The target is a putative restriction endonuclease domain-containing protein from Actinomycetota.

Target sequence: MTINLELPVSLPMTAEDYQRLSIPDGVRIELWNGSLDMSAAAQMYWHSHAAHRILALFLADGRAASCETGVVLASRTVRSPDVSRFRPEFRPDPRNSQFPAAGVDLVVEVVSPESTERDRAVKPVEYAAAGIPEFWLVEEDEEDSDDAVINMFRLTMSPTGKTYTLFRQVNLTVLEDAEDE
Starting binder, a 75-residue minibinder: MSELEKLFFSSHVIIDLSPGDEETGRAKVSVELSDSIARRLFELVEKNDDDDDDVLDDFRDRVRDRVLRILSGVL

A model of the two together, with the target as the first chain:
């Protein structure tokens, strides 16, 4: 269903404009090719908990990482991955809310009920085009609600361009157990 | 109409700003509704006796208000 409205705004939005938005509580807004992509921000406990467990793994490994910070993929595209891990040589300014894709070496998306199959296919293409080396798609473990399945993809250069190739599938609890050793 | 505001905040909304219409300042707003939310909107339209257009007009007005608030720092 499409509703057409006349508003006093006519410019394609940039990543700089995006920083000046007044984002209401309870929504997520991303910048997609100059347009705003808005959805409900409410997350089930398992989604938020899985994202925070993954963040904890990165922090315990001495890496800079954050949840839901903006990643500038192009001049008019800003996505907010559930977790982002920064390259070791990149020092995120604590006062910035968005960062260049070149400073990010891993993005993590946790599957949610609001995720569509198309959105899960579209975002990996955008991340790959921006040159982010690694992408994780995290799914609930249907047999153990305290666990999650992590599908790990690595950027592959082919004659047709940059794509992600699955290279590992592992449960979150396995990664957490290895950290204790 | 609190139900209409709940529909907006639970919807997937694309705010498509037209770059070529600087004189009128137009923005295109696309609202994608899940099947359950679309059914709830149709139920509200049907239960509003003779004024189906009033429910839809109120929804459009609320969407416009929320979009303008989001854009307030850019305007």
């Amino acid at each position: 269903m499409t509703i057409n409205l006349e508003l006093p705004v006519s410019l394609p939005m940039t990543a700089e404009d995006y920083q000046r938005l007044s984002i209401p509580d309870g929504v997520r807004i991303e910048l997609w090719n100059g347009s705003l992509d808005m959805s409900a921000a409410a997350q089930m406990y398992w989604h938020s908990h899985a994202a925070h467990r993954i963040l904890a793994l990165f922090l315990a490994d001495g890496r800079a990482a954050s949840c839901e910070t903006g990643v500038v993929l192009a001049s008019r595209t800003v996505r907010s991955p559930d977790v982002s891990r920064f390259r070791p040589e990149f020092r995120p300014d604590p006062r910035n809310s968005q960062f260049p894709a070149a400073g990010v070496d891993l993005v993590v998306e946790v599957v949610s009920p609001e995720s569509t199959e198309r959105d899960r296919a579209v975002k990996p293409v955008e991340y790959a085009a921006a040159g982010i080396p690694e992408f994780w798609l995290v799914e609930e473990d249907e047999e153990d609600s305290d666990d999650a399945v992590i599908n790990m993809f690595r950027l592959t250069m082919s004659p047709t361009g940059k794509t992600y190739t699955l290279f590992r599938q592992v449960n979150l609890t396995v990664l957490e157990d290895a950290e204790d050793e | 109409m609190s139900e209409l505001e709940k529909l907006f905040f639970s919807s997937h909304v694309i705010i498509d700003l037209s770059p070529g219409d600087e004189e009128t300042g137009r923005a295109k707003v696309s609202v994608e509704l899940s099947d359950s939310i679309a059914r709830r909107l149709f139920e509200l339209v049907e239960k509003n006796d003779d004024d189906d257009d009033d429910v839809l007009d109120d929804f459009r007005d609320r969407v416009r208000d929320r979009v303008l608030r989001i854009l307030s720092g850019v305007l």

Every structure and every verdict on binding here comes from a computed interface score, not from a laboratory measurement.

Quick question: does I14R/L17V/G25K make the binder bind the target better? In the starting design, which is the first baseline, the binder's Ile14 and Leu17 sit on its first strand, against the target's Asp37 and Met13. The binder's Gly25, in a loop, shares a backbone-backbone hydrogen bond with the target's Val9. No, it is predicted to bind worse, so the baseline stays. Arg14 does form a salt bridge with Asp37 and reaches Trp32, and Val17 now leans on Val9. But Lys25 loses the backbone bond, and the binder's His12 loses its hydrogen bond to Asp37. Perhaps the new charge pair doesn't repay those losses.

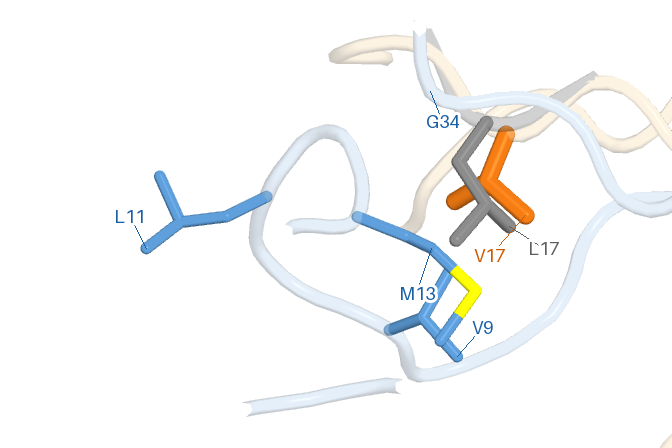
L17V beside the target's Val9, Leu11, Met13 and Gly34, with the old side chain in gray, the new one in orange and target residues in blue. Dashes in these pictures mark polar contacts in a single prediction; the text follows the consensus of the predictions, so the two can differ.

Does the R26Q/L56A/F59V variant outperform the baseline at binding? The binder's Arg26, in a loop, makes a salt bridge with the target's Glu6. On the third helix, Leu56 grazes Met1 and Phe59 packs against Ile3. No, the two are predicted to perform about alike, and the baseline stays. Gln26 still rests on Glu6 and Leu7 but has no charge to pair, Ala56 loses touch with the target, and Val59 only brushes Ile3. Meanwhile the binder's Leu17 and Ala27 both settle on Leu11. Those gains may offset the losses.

··········

» TASK DESCRIPTION: Give the number of lines in the records above that contain the word "salt", and nothing more.

» EXPECTED ANSWER: 2